_Records for the task_
************

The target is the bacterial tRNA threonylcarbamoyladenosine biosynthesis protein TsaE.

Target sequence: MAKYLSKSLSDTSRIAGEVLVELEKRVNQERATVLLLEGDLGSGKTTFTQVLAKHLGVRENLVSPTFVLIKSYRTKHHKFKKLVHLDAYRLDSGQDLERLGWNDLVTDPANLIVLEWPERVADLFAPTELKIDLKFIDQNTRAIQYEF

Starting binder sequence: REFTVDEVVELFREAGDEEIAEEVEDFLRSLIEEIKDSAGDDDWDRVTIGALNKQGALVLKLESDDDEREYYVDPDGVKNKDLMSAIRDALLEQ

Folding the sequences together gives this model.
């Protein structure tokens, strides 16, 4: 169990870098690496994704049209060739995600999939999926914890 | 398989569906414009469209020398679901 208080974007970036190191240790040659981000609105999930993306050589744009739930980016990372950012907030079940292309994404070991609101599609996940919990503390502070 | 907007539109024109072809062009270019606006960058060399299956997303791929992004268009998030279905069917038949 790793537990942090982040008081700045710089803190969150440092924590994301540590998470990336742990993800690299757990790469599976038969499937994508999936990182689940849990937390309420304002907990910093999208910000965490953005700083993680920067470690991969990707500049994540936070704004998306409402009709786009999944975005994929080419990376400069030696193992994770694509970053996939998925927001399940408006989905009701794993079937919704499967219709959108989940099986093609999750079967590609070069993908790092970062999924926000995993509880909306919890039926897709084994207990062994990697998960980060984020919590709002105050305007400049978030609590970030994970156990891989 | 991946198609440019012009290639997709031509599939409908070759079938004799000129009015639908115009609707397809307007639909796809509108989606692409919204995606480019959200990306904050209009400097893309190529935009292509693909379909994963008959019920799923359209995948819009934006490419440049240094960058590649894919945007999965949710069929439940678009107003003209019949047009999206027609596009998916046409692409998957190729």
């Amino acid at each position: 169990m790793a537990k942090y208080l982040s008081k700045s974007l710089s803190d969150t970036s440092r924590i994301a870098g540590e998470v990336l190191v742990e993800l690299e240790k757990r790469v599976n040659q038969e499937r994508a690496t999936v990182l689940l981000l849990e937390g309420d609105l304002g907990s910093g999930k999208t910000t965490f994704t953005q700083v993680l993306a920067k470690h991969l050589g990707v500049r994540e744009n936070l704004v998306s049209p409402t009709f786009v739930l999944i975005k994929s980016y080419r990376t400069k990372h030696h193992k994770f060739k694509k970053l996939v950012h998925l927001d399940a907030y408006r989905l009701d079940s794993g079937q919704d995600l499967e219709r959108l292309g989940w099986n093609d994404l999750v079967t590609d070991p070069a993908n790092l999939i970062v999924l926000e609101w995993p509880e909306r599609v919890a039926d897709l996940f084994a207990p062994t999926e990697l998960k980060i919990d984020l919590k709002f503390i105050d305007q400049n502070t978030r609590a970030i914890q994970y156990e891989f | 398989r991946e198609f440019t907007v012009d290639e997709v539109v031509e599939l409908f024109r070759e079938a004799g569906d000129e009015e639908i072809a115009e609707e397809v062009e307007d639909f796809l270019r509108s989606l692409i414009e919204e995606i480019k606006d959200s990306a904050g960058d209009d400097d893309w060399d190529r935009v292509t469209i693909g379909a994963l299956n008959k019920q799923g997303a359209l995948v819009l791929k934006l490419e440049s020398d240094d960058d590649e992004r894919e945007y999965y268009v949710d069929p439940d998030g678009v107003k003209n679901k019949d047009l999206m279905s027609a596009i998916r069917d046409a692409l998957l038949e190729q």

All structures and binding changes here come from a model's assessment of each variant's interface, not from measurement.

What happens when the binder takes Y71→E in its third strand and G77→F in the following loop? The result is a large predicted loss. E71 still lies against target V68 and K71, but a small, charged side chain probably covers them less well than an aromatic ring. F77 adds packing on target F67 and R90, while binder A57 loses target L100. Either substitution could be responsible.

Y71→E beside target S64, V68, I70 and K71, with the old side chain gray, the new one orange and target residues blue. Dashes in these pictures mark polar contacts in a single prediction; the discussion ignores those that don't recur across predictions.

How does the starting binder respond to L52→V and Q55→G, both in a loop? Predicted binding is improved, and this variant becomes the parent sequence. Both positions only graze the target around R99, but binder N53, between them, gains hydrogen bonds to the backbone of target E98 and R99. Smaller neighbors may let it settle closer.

************

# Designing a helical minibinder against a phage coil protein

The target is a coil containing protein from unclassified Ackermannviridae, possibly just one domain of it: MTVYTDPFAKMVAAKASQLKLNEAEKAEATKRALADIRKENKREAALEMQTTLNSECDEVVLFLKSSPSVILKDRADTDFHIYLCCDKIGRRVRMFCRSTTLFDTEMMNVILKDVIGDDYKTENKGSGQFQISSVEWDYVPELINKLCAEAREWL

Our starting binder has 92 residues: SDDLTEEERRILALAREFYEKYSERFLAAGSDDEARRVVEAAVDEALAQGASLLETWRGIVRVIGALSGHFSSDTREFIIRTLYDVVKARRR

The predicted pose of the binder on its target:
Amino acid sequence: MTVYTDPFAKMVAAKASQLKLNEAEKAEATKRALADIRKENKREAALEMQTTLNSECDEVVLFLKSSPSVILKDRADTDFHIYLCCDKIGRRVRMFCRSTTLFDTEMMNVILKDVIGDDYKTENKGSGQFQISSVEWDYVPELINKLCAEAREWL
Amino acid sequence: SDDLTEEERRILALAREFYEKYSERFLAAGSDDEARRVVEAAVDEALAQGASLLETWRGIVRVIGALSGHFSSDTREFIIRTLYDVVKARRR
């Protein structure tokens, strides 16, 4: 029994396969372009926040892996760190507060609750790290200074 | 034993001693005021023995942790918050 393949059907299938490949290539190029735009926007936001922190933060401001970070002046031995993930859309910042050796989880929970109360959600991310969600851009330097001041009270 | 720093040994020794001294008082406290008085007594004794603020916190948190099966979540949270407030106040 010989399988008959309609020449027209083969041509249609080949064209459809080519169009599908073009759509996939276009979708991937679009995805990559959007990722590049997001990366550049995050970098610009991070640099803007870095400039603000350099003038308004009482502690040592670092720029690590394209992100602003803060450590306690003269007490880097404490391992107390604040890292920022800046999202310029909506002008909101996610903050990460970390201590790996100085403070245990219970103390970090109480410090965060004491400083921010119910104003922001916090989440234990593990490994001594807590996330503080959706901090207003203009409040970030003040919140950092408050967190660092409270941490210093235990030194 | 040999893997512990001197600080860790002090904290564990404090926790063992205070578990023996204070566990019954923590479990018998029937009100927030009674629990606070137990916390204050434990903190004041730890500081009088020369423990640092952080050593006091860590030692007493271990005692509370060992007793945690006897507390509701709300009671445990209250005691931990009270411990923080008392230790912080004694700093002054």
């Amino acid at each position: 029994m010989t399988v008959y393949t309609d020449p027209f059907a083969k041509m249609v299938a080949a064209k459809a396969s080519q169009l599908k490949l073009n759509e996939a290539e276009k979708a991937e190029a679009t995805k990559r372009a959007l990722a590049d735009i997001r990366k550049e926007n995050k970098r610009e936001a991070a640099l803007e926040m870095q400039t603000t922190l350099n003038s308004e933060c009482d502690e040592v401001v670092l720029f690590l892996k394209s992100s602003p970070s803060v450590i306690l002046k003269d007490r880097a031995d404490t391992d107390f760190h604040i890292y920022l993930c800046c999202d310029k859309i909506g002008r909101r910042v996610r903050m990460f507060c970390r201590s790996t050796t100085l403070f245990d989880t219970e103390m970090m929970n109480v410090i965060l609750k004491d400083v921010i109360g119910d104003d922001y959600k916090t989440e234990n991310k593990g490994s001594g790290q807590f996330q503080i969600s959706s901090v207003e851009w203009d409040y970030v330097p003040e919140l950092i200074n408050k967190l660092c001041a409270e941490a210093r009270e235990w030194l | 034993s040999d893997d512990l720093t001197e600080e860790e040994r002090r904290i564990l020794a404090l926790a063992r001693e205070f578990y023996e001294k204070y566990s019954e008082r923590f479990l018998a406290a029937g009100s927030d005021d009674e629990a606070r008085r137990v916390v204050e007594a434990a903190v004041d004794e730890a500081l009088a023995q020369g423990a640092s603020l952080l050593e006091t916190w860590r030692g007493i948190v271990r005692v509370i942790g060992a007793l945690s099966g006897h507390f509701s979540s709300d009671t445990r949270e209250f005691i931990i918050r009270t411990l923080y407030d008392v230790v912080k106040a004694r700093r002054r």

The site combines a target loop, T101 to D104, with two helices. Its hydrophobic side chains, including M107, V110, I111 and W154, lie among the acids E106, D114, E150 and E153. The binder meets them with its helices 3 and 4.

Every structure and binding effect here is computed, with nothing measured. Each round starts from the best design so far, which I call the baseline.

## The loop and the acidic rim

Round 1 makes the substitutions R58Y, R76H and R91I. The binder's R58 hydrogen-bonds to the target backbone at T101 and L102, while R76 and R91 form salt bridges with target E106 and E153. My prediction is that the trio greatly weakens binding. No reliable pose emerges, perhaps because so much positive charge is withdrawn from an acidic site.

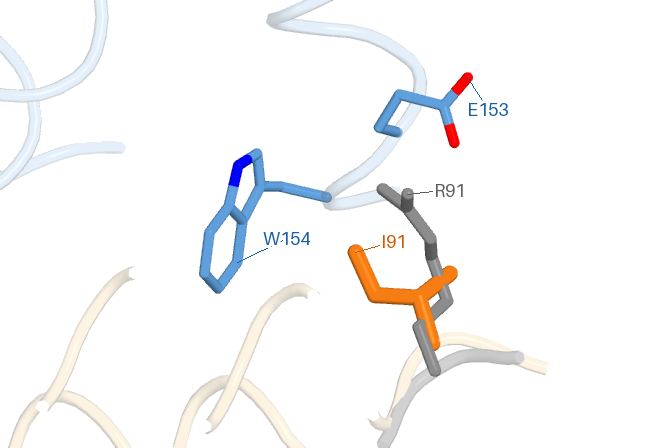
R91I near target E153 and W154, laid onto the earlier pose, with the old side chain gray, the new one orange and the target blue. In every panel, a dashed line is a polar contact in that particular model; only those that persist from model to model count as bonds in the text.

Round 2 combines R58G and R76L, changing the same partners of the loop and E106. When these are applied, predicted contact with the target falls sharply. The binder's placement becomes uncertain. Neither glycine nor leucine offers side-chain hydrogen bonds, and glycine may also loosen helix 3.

************

_Instructions for the task_
State the number of lines in the records that hold the string "coil", and add nothing.

_Finished task_
2